Extracted data entries
===============

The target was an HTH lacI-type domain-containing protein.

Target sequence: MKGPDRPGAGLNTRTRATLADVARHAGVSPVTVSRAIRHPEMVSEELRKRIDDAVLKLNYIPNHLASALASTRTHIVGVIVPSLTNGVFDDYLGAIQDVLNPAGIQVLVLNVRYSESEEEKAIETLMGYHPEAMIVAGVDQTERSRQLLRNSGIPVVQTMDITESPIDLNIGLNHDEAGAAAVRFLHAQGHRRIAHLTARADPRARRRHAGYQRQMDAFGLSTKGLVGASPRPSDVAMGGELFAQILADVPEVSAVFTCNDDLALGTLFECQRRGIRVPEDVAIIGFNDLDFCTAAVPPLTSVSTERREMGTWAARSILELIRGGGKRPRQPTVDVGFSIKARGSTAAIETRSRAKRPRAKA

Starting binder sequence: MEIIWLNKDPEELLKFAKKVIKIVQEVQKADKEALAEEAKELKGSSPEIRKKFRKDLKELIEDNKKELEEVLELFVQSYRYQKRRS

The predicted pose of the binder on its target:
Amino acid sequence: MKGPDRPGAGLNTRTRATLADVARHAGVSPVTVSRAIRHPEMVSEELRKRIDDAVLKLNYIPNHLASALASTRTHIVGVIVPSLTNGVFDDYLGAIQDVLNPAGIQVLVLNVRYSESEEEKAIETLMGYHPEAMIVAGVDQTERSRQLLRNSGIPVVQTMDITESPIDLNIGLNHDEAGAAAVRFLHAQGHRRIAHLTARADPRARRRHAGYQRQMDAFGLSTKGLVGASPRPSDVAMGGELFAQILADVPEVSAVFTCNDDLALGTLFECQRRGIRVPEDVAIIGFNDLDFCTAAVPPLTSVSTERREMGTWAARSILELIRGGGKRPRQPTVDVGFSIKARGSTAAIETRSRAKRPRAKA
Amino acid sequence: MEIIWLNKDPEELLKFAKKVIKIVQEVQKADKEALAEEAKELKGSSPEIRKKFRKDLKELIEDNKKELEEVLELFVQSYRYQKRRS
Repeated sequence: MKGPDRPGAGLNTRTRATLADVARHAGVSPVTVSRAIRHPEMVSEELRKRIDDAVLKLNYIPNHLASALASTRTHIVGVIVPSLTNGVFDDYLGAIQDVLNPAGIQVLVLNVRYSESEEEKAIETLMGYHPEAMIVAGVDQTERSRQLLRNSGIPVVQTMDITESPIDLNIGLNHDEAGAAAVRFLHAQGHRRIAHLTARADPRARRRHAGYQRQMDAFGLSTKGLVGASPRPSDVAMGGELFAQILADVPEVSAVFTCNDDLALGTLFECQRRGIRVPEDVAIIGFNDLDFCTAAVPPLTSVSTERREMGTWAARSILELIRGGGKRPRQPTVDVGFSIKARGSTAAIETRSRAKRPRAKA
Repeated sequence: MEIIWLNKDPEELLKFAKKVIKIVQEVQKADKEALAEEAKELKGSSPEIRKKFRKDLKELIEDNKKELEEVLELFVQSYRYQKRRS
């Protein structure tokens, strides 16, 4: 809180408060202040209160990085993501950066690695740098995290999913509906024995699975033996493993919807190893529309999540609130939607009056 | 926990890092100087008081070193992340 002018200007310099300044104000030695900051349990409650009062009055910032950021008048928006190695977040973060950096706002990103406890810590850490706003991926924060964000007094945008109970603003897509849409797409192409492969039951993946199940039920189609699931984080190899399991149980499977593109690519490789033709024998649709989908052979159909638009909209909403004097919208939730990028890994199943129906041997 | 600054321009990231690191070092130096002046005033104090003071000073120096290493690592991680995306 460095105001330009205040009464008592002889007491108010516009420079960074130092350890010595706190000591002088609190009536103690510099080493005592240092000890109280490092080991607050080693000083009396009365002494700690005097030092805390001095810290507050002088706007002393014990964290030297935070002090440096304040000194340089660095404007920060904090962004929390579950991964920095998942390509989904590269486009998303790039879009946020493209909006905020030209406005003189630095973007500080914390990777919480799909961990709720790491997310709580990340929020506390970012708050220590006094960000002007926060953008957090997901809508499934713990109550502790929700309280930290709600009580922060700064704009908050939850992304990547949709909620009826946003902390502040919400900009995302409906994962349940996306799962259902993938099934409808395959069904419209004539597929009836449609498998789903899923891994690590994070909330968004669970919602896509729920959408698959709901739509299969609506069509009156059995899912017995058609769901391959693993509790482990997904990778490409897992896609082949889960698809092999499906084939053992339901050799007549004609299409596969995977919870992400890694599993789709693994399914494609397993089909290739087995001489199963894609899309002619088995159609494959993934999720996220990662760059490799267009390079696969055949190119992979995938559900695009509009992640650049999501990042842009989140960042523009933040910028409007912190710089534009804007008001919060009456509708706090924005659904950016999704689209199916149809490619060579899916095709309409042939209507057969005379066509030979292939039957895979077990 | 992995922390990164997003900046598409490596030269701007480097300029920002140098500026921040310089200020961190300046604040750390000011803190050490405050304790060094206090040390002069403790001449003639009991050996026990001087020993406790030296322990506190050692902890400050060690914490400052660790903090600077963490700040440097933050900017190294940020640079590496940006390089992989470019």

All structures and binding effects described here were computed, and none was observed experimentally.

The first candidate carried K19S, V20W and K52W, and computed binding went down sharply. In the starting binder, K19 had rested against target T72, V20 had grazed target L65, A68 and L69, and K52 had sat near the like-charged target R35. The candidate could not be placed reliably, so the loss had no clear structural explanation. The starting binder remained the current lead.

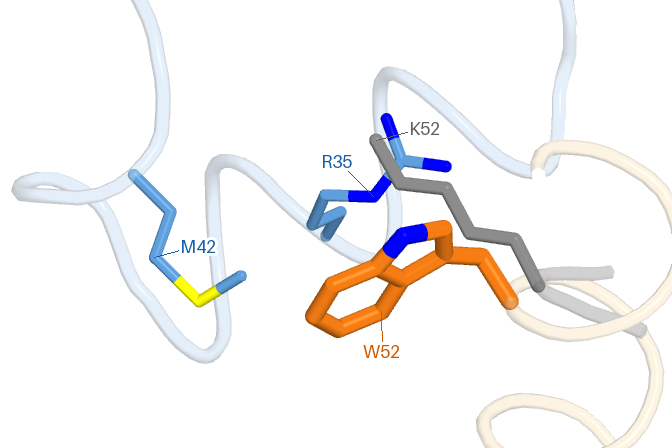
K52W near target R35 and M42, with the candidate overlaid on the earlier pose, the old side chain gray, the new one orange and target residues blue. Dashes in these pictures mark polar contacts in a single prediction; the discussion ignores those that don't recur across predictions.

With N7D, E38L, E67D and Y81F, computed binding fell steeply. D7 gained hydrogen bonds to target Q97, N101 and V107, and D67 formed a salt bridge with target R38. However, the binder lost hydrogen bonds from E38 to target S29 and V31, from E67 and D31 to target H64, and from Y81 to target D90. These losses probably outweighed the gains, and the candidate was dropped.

===============

Scan the data above, please, and give the number of lines where the word "Amino" occurs, with no further text.

2